The women stopped taking pills because they were [pregnant/carcinogenic]. Which individuals were [pregnant/carcinogenic]?

The answer to this question can be determined on the basis of selectional restrictions: in any situation, pills do not get pregnant, women do; women cannot be carcinogenic, but pills can. Thus this answer could be derived without the use of reasoning, or any understanding of the sentences' meaning—all that is necessary is data on the selectional restrictions of pregnant and carcinogenic.

== Activity ==
In 2016 and 2018, Nuance Communications sponsored a competition, offering a grand prize of $25,000 for the top scorer above 90% (for comparison, humans correctly answer to 92–96% of WSC questions). However, nobody came close to winning the prize in 2016 and the 2018 competition was cancelled for lack of prospects; the prize is no longer offered.

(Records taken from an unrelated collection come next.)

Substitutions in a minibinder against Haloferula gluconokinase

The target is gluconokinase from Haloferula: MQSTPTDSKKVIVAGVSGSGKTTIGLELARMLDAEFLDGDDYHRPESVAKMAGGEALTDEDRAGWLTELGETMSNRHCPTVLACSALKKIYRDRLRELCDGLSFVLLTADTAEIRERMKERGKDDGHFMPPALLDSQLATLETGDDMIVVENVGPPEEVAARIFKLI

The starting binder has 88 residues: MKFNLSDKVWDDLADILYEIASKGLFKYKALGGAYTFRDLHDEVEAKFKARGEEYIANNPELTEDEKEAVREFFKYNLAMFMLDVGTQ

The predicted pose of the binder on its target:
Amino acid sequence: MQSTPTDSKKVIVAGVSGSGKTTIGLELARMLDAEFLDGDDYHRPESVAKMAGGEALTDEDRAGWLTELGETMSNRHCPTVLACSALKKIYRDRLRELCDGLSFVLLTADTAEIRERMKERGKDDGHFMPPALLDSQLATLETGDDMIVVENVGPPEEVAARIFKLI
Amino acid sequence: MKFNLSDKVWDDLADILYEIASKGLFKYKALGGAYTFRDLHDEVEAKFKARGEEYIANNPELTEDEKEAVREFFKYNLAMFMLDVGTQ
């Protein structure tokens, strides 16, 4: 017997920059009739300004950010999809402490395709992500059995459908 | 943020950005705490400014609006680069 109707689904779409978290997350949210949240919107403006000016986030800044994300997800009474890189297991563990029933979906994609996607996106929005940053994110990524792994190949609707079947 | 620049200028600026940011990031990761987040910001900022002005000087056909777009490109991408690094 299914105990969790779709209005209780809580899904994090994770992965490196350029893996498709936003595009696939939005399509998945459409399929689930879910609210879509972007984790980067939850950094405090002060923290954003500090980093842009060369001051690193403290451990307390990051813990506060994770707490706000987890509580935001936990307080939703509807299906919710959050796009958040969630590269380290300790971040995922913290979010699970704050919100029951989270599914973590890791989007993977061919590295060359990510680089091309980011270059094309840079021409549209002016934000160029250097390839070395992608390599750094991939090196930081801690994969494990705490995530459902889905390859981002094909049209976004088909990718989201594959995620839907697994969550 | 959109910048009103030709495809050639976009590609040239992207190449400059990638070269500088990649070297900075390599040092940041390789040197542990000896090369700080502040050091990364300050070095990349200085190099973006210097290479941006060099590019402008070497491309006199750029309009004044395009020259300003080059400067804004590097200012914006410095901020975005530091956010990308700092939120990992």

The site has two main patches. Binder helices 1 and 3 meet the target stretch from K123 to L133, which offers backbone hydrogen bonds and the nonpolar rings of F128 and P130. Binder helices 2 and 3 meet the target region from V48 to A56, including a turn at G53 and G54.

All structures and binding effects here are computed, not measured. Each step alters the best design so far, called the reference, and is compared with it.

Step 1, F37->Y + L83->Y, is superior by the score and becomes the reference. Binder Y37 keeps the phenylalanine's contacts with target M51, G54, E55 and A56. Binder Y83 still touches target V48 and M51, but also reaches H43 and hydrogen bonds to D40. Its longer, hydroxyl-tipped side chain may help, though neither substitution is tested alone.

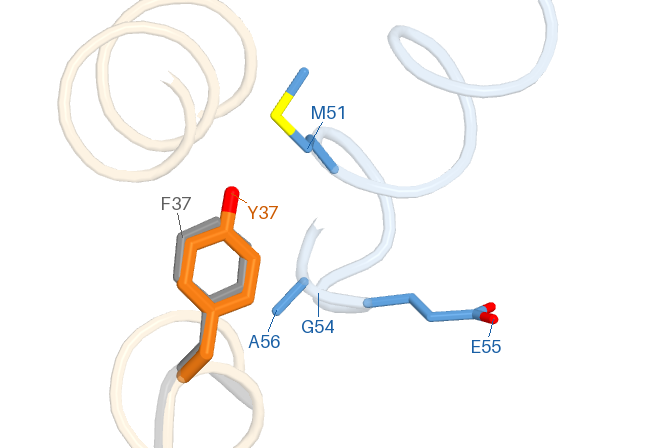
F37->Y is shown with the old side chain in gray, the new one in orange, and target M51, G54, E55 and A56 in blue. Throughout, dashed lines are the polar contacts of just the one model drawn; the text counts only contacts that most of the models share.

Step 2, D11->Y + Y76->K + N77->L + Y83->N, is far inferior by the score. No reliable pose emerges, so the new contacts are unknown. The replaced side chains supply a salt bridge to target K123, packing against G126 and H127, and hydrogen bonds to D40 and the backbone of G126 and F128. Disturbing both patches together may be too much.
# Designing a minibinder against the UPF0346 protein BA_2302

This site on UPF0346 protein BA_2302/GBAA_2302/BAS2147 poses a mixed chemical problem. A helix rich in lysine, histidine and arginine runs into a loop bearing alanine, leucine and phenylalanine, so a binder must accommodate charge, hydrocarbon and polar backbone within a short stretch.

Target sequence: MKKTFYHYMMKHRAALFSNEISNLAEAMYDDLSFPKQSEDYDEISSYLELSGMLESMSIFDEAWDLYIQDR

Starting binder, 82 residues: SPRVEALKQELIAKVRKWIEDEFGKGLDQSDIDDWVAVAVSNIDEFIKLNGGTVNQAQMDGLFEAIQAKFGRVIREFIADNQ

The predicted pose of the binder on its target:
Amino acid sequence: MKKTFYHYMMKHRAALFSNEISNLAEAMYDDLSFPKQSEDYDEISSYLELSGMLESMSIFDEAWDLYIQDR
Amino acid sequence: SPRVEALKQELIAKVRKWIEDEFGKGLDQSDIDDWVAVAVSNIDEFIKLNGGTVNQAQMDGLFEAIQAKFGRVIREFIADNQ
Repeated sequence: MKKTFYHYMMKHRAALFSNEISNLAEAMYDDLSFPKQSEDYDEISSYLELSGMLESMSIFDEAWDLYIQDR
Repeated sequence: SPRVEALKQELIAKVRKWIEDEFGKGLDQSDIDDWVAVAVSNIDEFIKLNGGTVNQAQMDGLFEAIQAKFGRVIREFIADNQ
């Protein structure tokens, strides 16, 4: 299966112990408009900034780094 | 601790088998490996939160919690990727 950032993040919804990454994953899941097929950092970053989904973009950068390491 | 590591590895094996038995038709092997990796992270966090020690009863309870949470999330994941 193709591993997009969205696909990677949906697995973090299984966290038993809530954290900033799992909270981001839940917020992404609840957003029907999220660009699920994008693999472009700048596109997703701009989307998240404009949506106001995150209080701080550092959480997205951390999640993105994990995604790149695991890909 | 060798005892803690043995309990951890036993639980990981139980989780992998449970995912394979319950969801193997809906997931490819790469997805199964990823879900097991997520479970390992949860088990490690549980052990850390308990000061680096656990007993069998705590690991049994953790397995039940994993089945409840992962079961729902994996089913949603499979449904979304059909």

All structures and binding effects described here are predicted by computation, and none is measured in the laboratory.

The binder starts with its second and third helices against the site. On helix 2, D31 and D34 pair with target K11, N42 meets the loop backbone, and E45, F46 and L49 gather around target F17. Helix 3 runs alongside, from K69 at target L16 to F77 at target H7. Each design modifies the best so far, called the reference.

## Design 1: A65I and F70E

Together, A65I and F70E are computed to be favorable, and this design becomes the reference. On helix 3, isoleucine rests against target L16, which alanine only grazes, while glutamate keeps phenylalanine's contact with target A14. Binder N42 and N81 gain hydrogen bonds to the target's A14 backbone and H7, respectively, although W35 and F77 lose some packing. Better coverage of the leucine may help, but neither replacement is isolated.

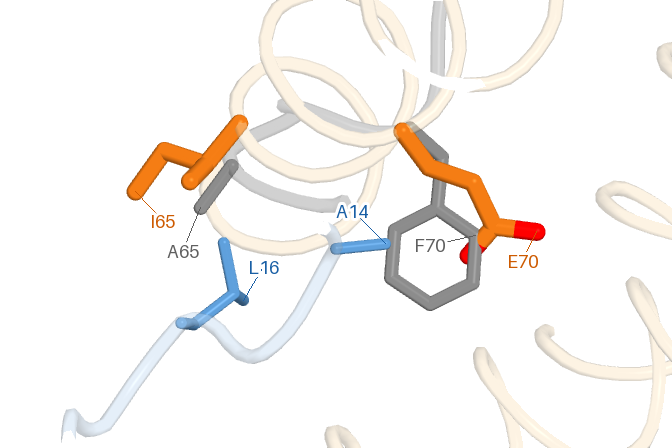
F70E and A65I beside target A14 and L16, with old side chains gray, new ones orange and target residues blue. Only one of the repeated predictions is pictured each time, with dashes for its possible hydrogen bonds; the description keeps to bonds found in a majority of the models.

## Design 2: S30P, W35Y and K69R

The Twelfth International Symposium on the Logical Formalizations of Commonsense Reasoning was held on March 23–25, 2015 at the AAAI Spring Symposium Series at Stanford University, with a special focus on the Winograd schema challenge. The organizing committee included Leora Morgenstern (Leidos), Theodore Patkos (The Foundation for Research & Technology Hellas), and Robert Sloan (University of Illinois at Chicago).

The 2016 Winograd Schema Challenge was run on July 11, 2016 at IJCAI-16. There were four contestants. The first round of the contest was to solve PDPs—pronoun disambiguation problems, adapted from literary sources, not constructed as pairs of sentences. The highest score achieved was 58% correct, by Quan Liu et al, of the University of Science and Technology, China. Hence, by the rules of that challenge, no prizes were awarded, and the challenge did not proceed to the second round. The organizing committee in 2016 was Leora Morgenstern, Ernest Davis, and Charles Ortiz.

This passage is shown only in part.